* _Required work_:
Among the entries below, how many lines have the word "blue"? Answer only with the number.

BEGIN Data for review

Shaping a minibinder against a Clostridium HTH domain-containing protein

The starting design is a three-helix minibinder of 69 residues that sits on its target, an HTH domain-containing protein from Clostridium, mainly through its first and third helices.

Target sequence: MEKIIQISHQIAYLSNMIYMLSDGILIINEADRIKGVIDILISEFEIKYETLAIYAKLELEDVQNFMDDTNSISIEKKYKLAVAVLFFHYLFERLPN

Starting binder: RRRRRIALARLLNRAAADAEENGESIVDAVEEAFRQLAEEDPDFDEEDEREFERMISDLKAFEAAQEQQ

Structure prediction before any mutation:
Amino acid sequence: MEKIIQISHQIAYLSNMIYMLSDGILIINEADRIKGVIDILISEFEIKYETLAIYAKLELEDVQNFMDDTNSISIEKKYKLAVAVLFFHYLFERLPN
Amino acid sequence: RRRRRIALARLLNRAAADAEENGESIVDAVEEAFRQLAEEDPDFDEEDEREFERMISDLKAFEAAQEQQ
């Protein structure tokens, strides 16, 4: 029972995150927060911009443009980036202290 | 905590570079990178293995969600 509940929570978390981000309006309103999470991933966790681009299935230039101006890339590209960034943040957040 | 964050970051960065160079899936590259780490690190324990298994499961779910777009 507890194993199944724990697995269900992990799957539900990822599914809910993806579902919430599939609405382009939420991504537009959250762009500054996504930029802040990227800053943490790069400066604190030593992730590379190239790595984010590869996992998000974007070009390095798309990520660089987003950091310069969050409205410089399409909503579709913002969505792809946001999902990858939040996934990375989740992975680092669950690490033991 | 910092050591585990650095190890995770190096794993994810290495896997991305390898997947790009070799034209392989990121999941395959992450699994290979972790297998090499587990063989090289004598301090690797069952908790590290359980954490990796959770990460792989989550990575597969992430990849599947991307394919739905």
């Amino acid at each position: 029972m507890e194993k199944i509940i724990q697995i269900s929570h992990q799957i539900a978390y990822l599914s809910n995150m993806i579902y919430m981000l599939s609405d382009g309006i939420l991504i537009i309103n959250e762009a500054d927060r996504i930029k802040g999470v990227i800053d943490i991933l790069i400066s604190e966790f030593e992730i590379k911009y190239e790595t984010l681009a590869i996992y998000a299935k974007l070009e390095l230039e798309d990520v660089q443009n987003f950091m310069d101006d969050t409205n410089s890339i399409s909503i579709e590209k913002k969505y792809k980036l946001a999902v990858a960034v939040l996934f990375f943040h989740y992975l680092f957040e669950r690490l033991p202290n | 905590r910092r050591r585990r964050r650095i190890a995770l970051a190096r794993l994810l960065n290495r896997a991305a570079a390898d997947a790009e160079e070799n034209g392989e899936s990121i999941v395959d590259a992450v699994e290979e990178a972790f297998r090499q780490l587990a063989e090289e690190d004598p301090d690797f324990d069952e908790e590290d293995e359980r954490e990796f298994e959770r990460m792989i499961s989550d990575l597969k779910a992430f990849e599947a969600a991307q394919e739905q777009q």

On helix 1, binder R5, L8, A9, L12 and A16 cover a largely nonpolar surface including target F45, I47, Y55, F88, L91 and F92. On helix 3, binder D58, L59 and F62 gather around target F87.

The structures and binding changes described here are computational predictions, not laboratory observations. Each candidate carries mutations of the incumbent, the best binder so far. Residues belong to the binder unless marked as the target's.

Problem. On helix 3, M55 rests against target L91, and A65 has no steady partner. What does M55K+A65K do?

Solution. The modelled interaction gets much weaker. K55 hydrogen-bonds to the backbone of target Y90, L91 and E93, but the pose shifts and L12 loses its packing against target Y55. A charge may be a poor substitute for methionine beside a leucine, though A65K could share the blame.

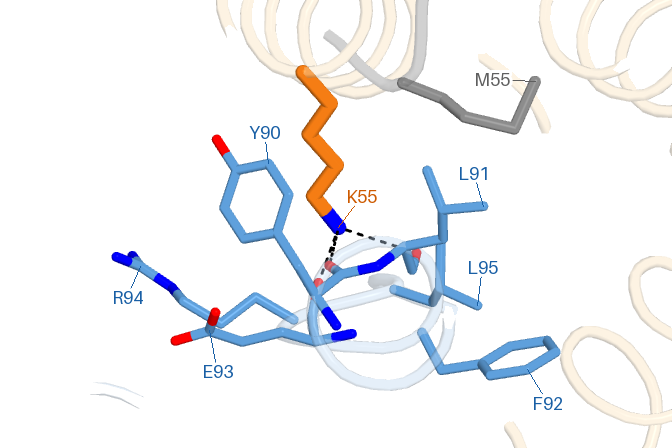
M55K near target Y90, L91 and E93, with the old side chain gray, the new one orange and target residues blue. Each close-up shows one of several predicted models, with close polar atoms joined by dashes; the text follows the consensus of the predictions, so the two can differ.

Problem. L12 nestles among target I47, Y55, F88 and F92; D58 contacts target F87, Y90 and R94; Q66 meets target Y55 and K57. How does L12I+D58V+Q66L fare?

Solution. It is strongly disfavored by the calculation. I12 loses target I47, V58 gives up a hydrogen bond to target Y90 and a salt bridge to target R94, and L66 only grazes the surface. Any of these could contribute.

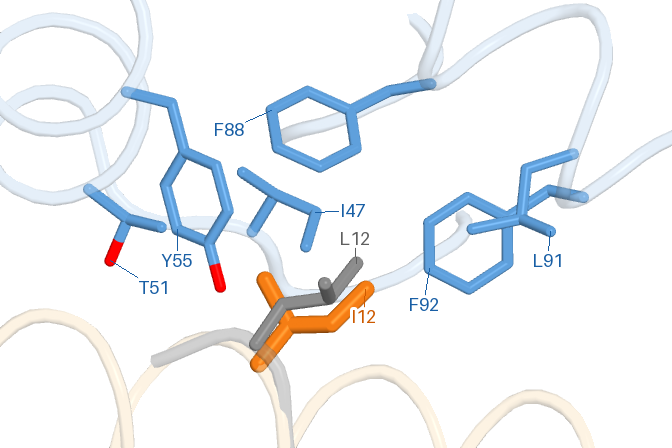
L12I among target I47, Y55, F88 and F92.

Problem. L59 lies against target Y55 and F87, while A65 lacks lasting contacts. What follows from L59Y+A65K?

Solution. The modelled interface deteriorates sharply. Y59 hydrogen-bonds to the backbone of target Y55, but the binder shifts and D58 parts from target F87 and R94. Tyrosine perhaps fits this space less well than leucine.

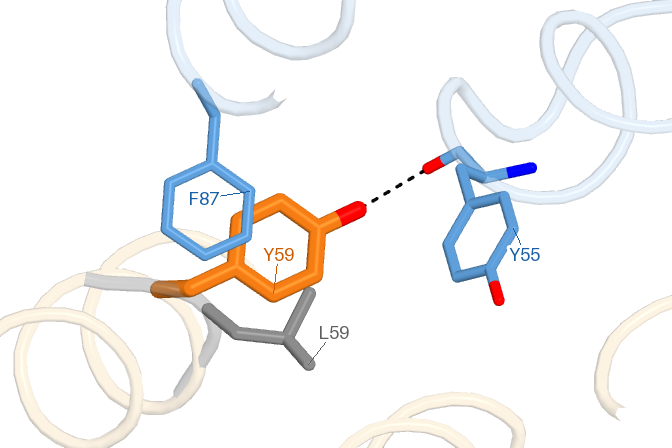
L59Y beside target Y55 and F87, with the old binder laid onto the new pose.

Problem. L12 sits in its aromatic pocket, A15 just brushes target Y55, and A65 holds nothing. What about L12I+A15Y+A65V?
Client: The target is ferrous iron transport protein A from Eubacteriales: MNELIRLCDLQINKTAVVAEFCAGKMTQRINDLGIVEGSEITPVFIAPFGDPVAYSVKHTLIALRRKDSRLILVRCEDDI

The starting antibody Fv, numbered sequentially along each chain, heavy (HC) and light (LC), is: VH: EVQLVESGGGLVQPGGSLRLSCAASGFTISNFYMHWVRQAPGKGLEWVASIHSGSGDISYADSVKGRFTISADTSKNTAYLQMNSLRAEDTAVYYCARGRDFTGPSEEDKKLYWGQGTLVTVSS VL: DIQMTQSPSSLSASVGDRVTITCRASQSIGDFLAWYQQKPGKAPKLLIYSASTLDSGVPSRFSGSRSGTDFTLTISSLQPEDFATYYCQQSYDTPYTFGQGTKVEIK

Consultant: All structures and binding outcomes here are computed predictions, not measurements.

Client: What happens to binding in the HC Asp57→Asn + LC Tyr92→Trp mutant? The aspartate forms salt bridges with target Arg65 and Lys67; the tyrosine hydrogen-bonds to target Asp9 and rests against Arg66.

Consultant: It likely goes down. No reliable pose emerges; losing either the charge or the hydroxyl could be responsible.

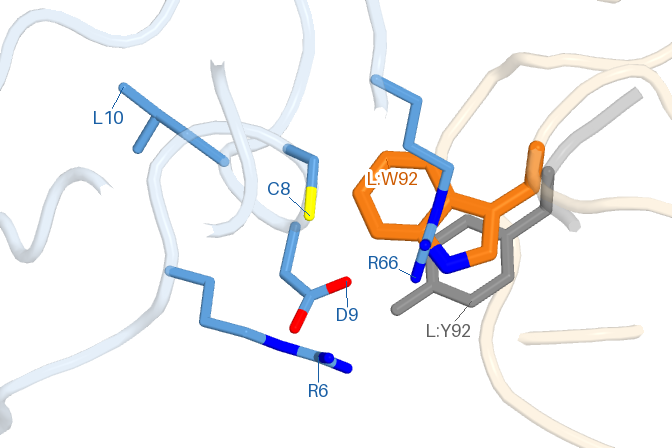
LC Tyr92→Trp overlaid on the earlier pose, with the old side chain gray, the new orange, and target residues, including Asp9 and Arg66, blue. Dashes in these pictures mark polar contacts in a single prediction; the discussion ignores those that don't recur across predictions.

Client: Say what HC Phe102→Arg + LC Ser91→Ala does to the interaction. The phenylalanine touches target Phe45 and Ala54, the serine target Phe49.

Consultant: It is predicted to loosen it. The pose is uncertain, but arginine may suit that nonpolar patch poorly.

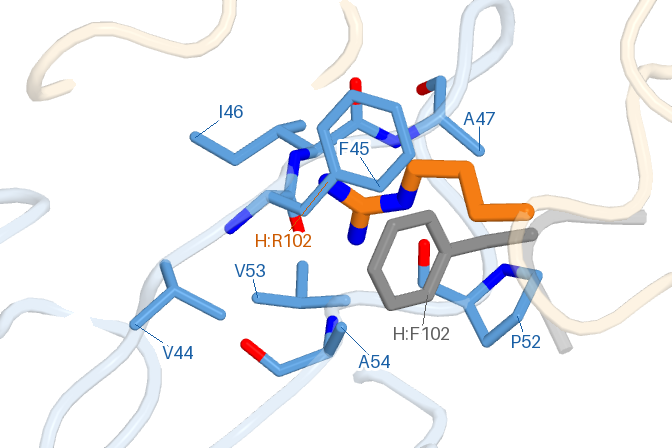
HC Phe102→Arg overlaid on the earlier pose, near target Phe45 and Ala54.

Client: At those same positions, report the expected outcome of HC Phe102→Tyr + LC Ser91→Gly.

END Data for review

* _Response to the task_:
2